In de collectie van het Rijksmuseum bevindt zich een schild van een reuzenschildpad met daarop een schildering van Prins Frederik Hendrik van rond 1630. Onderzoekers uit verschillende discipines werken samen aan de integratie en interpretatie van de data van dit erfgoedobject. credits Rijksmuseum, objectnummer NG-NM-2970

Een eigen CT-scanner

“Samenwerking met datawetenschappers is cruciaal,” vervolgt Hermens. “Er is grote behoefte aan digitale technieken en tools, ontworpen rondom de specifieke vereisten voor de analyse van objecten en de betekenisvolle integratie en duiding van de resulterende data. Daarin liggen ook kansen voor de datawetenschap. Zo werken we in het door NWO gefinancierde NICAS-project CT for Art: from Images to Patterns (IMPACT4ART) samen met het CWI aan de doorontwikkeling van CT-scanningtechnologie en -datamodellering. Hiermee kunnen we de binnenkant van erfgoedobjecten bestuderen door ze virtueel uit elkaar te halen. We kunnen dan bijvoorbeeld sporen van gebruikt gereedschap opsporen en die vergelijken met sporen uit andere objecten. Zulk kwantitatief onderzoek legt nieuwe kennis bloot over ambachtelijke technieken. Om dat onderzoek in te bedden, krijgt het Rijksmuseum een eigen CT-scanner, gebaseerd op het Flex-ray lab van het CWI. Een primeur voor de Nederlandse kunstmusea.”

Het maakproces

Dat erfgoedinstellingen steeds meer objecten en kennisbronnen digitaal beschikbaar stellen, draagt bij aan de ontwikkeling van het vakgebied, aldus Hermens: “Mijn onderzoek richt zich onder andere op wat ik de ‘choreografie van het maakproces’ noem: de vaak complexe taakverdeling in het atelier en opeenvolging van beslissingen en handelingen die kunstenaars en ambachtslieden volgden bij de vervaardiging van hun product. Dit maakproces staat vaak deels vastgelegd in kunstenaarshandleidingen, het Rijksmuseum bezit zo’n 1500 van deze handleidingen. Veel stappen in het maakproces berustten echter ook op zogenaamde tacit knowledge: technische kennis gebaseerd op jaren ervaring, leidend tot een directe hand-mind verbinding die zich moeilijk schriftelijk laat vastleggen. Die kennis proberen we te achterhalen met analyse en reconstructies. Het volledige maakproces openbaart zich door gedigitaliseerde kunstenaarshandleidingen te combineren met het object en de verzamelde data over tacit knowledge.”

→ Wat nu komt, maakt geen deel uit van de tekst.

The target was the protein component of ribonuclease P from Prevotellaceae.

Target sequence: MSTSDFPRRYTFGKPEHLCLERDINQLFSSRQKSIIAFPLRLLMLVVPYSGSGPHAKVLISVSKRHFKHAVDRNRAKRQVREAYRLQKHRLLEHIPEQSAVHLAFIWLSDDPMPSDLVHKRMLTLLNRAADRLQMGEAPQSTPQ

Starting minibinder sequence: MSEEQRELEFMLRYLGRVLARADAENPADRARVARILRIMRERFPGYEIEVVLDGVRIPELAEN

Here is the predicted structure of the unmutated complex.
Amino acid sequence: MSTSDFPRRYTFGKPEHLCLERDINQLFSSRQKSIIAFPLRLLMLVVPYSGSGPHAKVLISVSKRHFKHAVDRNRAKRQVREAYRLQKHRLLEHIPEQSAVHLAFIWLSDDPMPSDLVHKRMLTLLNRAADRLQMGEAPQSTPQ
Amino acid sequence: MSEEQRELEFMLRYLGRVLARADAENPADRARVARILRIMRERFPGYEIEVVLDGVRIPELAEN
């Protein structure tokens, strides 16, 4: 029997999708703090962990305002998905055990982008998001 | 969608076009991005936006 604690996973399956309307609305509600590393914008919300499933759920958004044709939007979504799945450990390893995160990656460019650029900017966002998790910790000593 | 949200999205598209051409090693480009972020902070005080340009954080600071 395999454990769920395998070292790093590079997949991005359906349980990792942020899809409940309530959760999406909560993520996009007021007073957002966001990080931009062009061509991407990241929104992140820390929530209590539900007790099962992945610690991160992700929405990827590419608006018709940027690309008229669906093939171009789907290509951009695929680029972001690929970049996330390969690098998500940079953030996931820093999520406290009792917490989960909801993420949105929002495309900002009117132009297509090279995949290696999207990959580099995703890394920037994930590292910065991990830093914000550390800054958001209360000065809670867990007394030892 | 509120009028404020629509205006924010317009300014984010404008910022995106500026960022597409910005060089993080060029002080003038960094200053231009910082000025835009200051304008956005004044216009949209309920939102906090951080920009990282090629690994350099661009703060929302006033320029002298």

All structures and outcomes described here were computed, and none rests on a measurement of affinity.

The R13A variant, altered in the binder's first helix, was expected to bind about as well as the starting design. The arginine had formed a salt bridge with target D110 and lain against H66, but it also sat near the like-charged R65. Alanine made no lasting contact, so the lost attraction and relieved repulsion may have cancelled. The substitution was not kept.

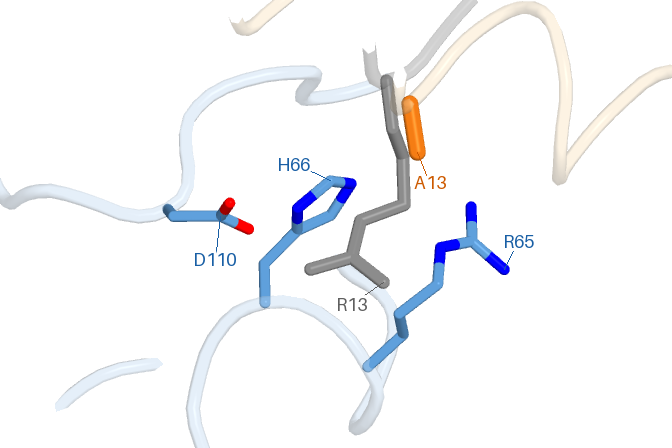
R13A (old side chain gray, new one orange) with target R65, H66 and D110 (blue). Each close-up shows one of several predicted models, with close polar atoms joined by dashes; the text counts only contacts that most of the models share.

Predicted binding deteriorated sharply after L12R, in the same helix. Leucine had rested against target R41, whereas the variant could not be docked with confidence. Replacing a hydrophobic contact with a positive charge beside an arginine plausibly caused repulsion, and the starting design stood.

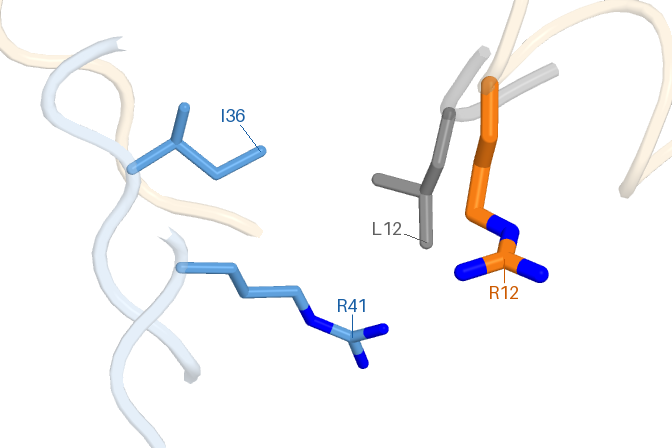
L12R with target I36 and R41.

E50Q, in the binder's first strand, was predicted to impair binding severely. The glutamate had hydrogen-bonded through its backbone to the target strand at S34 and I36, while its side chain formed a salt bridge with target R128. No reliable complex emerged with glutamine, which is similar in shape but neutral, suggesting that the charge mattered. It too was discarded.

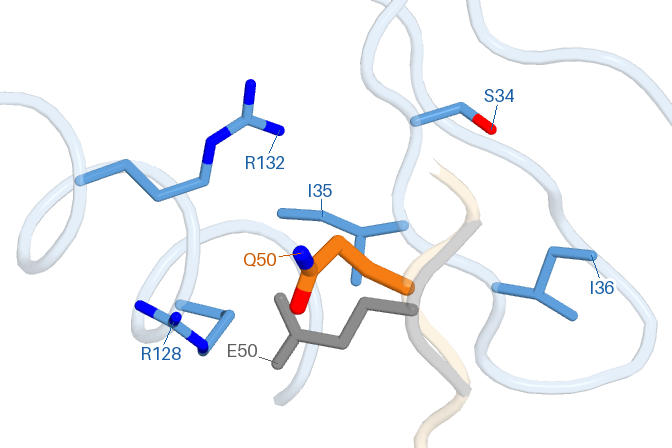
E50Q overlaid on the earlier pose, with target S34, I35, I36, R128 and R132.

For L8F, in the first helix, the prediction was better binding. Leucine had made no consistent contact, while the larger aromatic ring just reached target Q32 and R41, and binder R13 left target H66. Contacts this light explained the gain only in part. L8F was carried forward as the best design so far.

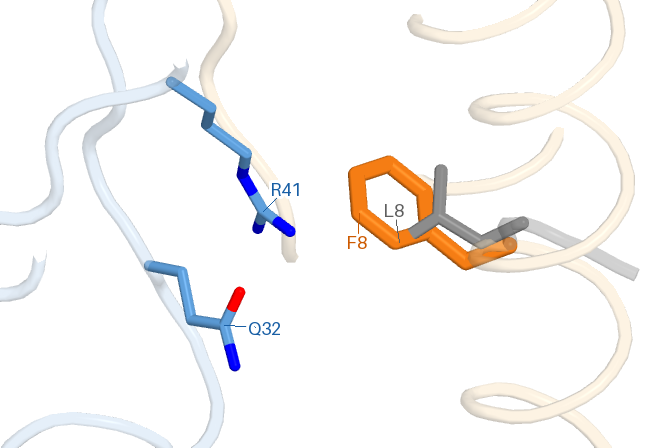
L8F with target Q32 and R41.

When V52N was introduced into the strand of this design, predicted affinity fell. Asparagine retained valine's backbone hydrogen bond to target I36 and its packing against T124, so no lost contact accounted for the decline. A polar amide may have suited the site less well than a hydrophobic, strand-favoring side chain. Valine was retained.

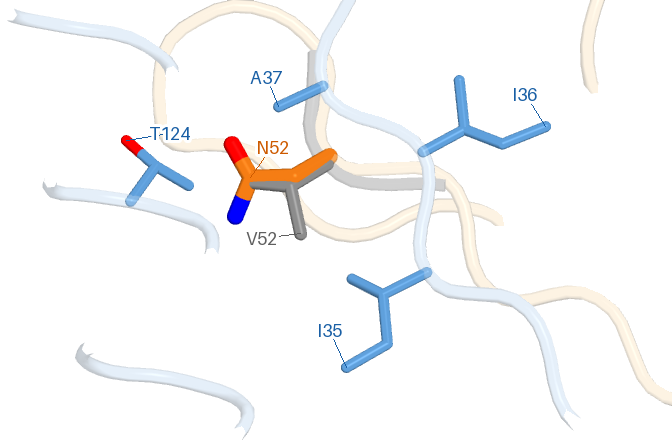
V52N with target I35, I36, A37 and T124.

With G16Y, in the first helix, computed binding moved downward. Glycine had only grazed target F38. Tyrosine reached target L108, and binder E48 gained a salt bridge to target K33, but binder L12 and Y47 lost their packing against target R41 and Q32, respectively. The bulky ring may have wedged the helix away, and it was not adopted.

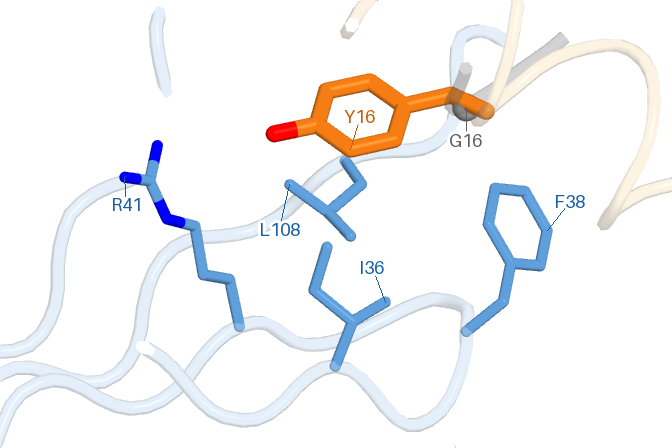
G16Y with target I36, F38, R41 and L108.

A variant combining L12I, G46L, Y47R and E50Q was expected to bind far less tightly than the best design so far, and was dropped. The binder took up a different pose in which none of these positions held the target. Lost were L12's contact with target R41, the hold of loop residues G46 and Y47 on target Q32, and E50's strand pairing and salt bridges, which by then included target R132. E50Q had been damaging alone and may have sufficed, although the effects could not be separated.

“Er is grote behoefte aan digitale technieken en tools, ontworpen rondom de specifieke vereisten voor de analyse van objecten en de betekenisvolle integratie en duiding van de resulterende data. Daarin liggen ook kansen voor de datawetenschap.”
foto Bart van Vliet

Scherpere definitie

De positionering van het vakgebied is een belangrijk vraagstuk voor de nabije toekomst, volgens Hermens. “Men beweert dat Technische Kunstgeschiedenis de Kunstgeschiedenis van de eenentwintigste eeuw is. Persoonlijk zie ik dat anders, er zijn immers andere takken binnen de Kunstgeschiedenis waar het maakproces een kleinere rol speelt. Maar er is veel discussie over de logische plaats van technisch kunsthistorisch onderzoek. De inbedding ervan binnen het brede onderzoeksveld is de uitdaging voor de komende tijd. Misschien moeten we niet spreken van een afzonderlijk vakgebied maar over een interdisciplinaire methode binnen het domein van de Kunstgeschiedenis. Met het erfgoedobject als vertrekpunt, zie ik de Technische Kunstgeschiedenis, opererend op het snijvlak van kunst en wetenschap, als primaire vragensteller over het maakproces, waarbij binnen én buiten de grenzen van dat gebied wordt gezocht naar de antwoorden. Interdisciplinaire samenwerking met bijvoorbeeld Wetenschapsgeschiedenis, Restauratie, Conservation Science, Antropologie, afhankelijk van de vraagstelling, is cruciaal. Een scherpere definitie van Technische Kunstgeschiedenis als een interdisciplinaire methodologie die helpt om het belang van het onderzoeksgebied en de verdere ontwikkeling daarvan te onderstrepen, is daarbij essentieel.”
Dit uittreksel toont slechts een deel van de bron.